Segment Start: The records

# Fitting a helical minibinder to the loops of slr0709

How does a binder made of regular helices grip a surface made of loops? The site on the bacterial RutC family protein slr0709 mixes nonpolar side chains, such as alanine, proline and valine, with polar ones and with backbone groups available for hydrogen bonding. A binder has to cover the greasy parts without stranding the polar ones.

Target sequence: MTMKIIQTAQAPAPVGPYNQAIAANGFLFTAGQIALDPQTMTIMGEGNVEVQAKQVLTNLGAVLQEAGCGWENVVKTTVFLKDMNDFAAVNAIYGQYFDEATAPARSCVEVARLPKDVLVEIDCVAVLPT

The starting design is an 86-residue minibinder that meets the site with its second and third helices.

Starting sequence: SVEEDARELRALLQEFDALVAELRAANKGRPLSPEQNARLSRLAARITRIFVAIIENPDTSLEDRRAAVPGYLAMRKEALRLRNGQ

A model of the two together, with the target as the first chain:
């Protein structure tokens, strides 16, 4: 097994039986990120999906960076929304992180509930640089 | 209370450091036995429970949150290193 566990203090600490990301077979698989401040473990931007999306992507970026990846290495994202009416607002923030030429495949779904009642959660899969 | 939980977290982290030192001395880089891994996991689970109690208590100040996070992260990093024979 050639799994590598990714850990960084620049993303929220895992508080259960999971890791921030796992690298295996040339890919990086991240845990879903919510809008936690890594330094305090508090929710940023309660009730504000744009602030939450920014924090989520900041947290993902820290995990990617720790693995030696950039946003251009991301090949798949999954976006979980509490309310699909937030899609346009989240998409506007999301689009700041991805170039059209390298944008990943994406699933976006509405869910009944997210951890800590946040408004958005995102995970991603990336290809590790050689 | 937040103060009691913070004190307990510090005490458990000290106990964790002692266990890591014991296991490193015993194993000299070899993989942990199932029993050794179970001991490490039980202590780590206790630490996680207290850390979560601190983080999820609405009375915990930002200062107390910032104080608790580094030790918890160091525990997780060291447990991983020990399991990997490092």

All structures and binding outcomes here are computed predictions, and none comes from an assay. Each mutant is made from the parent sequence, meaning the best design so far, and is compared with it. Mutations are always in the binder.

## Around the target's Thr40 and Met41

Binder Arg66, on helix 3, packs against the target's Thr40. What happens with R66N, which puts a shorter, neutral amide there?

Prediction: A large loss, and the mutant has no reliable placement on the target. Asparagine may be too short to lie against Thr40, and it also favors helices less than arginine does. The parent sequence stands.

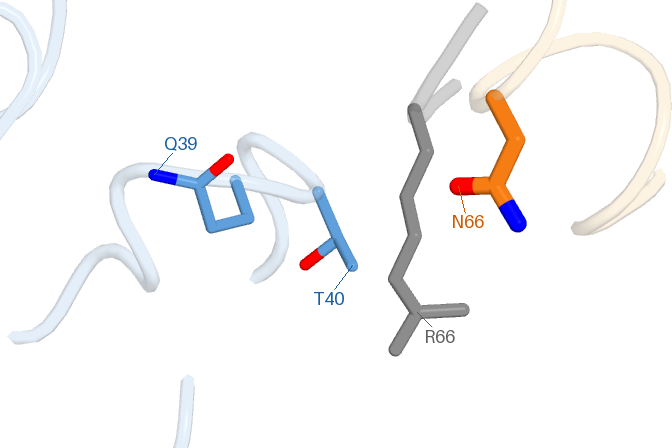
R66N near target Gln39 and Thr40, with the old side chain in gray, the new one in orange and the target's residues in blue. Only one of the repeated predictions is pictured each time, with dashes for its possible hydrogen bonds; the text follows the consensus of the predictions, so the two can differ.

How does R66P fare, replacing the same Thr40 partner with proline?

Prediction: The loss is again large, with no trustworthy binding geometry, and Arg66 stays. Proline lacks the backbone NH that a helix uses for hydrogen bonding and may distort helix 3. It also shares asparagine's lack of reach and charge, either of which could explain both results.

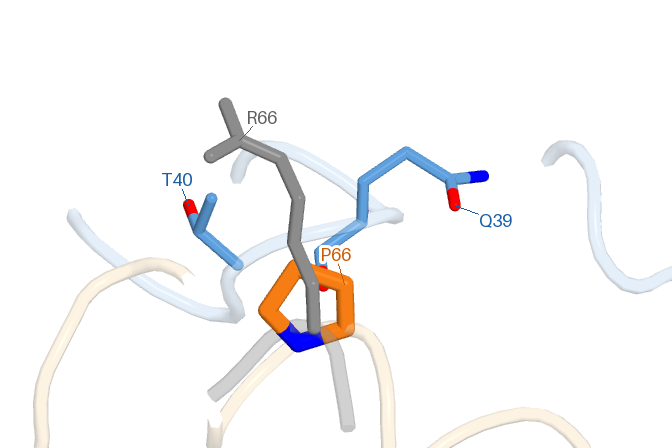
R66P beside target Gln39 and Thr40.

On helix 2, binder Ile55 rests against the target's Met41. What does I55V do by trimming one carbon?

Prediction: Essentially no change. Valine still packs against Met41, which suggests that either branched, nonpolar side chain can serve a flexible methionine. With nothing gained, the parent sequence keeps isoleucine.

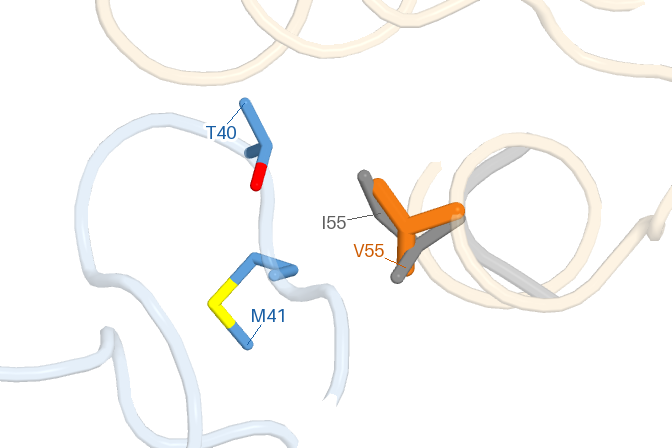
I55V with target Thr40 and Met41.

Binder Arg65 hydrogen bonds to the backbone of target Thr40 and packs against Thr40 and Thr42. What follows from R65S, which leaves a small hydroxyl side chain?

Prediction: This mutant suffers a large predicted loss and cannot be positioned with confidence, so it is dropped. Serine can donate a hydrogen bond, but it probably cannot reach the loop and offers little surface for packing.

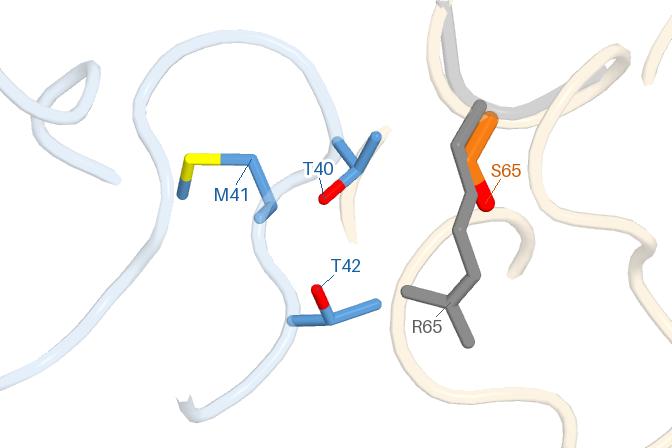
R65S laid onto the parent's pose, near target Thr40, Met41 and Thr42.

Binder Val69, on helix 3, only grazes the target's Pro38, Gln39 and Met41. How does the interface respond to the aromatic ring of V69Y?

Segment End: The records

* [What is required]
Please tally the lines above that include the word "near" and answer with the number by itself.

* [Problem solution]
2